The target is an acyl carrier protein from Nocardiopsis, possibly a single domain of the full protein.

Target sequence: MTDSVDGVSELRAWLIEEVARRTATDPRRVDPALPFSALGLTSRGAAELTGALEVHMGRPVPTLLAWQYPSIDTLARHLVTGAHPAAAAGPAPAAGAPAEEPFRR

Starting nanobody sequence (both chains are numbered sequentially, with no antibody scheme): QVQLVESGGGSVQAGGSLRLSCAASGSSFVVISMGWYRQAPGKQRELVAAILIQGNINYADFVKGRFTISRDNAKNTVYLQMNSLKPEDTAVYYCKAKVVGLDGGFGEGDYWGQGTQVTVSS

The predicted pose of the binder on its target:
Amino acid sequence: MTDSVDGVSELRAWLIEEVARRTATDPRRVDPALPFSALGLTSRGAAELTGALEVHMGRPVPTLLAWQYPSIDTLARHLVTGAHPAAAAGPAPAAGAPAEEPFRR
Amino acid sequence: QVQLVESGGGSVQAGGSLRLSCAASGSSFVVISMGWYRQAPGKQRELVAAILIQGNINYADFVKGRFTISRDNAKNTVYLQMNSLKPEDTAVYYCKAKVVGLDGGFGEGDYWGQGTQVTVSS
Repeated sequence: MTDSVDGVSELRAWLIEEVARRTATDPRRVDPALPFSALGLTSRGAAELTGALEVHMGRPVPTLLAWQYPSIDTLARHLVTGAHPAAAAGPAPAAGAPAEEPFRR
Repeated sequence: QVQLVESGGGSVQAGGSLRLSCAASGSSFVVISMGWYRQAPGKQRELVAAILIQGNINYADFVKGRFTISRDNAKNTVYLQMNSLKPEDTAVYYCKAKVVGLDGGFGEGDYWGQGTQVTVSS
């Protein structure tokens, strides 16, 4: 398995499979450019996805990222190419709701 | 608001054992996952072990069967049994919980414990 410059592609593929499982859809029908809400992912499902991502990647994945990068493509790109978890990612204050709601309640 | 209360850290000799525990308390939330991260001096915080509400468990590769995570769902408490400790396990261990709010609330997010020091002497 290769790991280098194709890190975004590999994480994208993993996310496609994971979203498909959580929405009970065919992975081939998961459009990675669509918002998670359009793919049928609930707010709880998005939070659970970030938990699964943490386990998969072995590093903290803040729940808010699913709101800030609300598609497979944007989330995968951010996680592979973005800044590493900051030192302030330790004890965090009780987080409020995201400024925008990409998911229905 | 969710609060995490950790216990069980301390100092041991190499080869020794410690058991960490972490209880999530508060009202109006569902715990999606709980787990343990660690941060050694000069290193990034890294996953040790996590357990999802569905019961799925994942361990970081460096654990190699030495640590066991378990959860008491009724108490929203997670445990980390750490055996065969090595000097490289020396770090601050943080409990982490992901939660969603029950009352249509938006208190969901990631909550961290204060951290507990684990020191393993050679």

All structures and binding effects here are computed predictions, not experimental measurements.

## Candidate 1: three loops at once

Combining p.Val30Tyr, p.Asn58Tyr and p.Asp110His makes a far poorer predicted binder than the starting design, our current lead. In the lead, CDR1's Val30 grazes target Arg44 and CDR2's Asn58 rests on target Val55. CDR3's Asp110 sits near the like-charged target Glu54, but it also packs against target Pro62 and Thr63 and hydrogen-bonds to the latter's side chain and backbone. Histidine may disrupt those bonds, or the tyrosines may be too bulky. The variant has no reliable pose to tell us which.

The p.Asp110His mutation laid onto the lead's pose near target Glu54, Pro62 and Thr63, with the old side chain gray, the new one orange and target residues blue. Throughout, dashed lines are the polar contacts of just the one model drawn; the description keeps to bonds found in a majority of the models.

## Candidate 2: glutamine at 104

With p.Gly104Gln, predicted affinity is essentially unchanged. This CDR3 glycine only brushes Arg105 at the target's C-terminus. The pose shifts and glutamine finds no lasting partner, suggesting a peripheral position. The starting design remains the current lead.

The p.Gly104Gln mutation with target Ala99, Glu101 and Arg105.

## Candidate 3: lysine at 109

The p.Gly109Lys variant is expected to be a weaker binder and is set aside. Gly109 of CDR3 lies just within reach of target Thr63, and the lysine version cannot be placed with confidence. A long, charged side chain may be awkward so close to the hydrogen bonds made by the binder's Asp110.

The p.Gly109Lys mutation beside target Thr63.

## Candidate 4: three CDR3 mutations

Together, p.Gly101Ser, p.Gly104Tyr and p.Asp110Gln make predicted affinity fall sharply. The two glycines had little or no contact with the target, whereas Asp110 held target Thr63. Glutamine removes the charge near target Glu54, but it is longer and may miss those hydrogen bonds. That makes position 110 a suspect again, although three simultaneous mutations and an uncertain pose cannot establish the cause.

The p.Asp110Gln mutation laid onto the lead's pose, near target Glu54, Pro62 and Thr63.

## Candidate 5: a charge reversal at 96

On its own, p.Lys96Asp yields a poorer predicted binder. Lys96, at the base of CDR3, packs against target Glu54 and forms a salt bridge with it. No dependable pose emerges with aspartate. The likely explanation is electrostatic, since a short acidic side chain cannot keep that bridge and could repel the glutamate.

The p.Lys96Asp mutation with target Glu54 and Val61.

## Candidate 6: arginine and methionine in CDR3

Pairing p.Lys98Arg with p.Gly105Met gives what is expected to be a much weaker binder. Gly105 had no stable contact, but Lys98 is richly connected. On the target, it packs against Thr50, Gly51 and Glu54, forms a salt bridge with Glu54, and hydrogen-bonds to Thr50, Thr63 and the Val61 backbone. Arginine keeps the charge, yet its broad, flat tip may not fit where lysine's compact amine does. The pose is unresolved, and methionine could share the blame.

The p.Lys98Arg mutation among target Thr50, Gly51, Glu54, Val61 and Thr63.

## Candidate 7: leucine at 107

:: WORK INSTRUCTIONS ::
Starting at the top, retype every line of the material above exactly.

:: ANSWER SPACE ::
The target is an acyl carrier protein from Nocardiopsis, possibly a single domain of the full protein.

Target sequence: MTDSVDGVSELRAWLIEEVARRTATDPRRVDPALPFSALGLTSRGAAELTGALEVHMGRPVPTLLAWQYPSIDTLARHLVTGAHPAAAAGPAPAAGAPAEEPFRR

Starting nanobody sequence (both chains are numbered sequentially, with no antibody scheme): QVQLVESGGGSVQAGGSLRLSCAASGSSFVVISMGWYRQAPGKQRELVAAILIQGNINYADFVKGRFTISRDNAKNTVYLQMNSLKPEDTAVYYCKAKVVGLDGGFGEGDYWGQGTQVTVSS

The predicted pose of the binder on its target:
Amino acid sequence: MTDSVDGVSELRAWLIEEVARRTATDPRRVDPALPFSALGLTSRGAAELTGALEVHMGRPVPTLLAWQYPSIDTLARHLVTGAHPAAAAGPAPAAGAPAEEPFRR
Amino acid sequence: QVQLVESGGGSVQAGGSLRLSCAASGSSFVVISMGWYRQAPGKQRELVAAILIQGNINYADFVKGRFTISRDNAKNTVYLQMNSLKPEDTAVYYCKAKVVGLDGGFGEGDYWGQGTQVTVSS
Repeated sequence: MTDSVDGVSELRAWLIEEVARRTATDPRRVDPALPFSALGLTSRGAAELTGALEVHMGRPVPTLLAWQYPSIDTLARHLVTGAHPAAAAGPAPAAGAPAEEPFRR
Repeated sequence: QVQLVESGGGSVQAGGSLRLSCAASGSSFVVISMGWYRQAPGKQRELVAAILIQGNINYADFVKGRFTISRDNAKNTVYLQMNSLKPEDTAVYYCKAKVVGLDGGFGEGDYWGQGTQVTVSS
């Protein structure tokens, strides 16, 4: 398995499979450019996805990222190419709701 | 608001054992996952072990069967049994919980414990 410059592609593929499982859809029908809400992912499902991502990647994945990068493509790109978890990612204050709601309640 | 209360850290000799525990308390939330991260001096915080509400468990590769995570769902408490400790396990261990709010609330997010020091002497 290769790991280098194709890190975004590999994480994208993993996310496609994971979203498909959580929405009970065919992975081939998961459009990675669509918002998670359009793919049928609930707010709880998005939070659970970030938990699964943490386990998969072995590093903290803040729940808010699913709101800030609300598609497979944007989330995968951010996680592979973005800044590493900051030192302030330790004890965090009780987080409020995201400024925008990409998911229905 | 969710609060995490950790216990069980301390100092041991190499080869020794410690058991960490972490209880999530508060009202109006569902715990999606709980787990343990660690941060050694000069290193990034890294996953040790996590357990999802569905019961799925994942361990970081460096654990190699030495640590066991378990959860008491009724108490929203997670445990980390750490055996065969090595000097490289020396770090601050943080409990982490992901939660969603029950009352249509938006208190969901990631909550961290204060951290507990684990020191393993050679």

All structures and binding effects here are computed predictions, not experimental measurements.

## Candidate 1: three loops at once

Combining p.Val30Tyr, p.Asn58Tyr and p.Asp110His makes a far poorer predicted binder than the starting design, our current lead. In the lead, CDR1's Val30 grazes target Arg44 and CDR2's Asn58 rests on target Val55. CDR3's Asp110 sits near the like-charged target Glu54, but it also packs against target Pro62 and Thr63 and hydrogen-bonds to the latter's side chain and backbone. Histidine may disrupt those bonds, or the tyrosines may be too bulky. The variant has no reliable pose to tell us which.

The p.Asp110His mutation laid onto the lead's pose near target Glu54, Pro62 and Thr63, with the old side chain gray, the new one orange and target residues blue. Throughout, dashed lines are the polar contacts of just the one model drawn; the description keeps to bonds found in a majority of the models.

## Candidate 2: glutamine at 104

With p.Gly104Gln, predicted affinity is essentially unchanged. This CDR3 glycine only brushes Arg105 at the target's C-terminus. The pose shifts and glutamine finds no lasting partner, suggesting a peripheral position. The starting design remains the current lead.

The p.Gly104Gln mutation with target Ala99, Glu101 and Arg105.

## Candidate 3: lysine at 109

The p.Gly109Lys variant is expected to be a weaker binder and is set aside. Gly109 of CDR3 lies just within reach of target Thr63, and the lysine version cannot be placed with confidence. A long, charged side chain may be awkward so close to the hydrogen bonds made by the binder's Asp110.

The p.Gly109Lys mutation beside target Thr63.

## Candidate 4: three CDR3 mutations

Together, p.Gly101Ser, p.Gly104Tyr and p.Asp110Gln make predicted affinity fall sharply. The two glycines had little or no contact with the target, whereas Asp110 held target Thr63. Glutamine removes the charge near target Glu54, but it is longer and may miss those hydrogen bonds. That makes position 110 a suspect again, although three simultaneous mutations and an uncertain pose cannot establish the cause.

The p.Asp110Gln mutation laid onto the lead's pose, near target Glu54, Pro62 and Thr63.

## Candidate 5: a charge reversal at 96

On its own, p.Lys96Asp yields a poorer predicted binder. Lys96, at the base of CDR3, packs against target Glu54 and forms a salt bridge with it. No dependable pose emerges with aspartate. The likely explanation is electrostatic, since a short acidic side chain cannot keep that bridge and could repel the glutamate.

The p.Lys96Asp mutation with target Glu54 and Val61.

## Candidate 6: arginine and methionine in CDR3

Pairing p.Lys98Arg with p.Gly105Met gives what is expected to be a much weaker binder. Gly105 had no stable contact, but Lys98 is richly connected. On the target, it packs against Thr50, Gly51 and Glu54, forms a salt bridge with Glu54, and hydrogen-bonds to Thr50, Thr63 and the Val61 backbone. Arginine keeps the charge, yet its broad, flat tip may not fit where lysine's compact amine does. The pose is unresolved, and methionine could share the blame.

The p.Lys98Arg mutation among target Thr50, Gly51, Glu54, Val61 and Thr63.

## Candidate 7: leucine at 107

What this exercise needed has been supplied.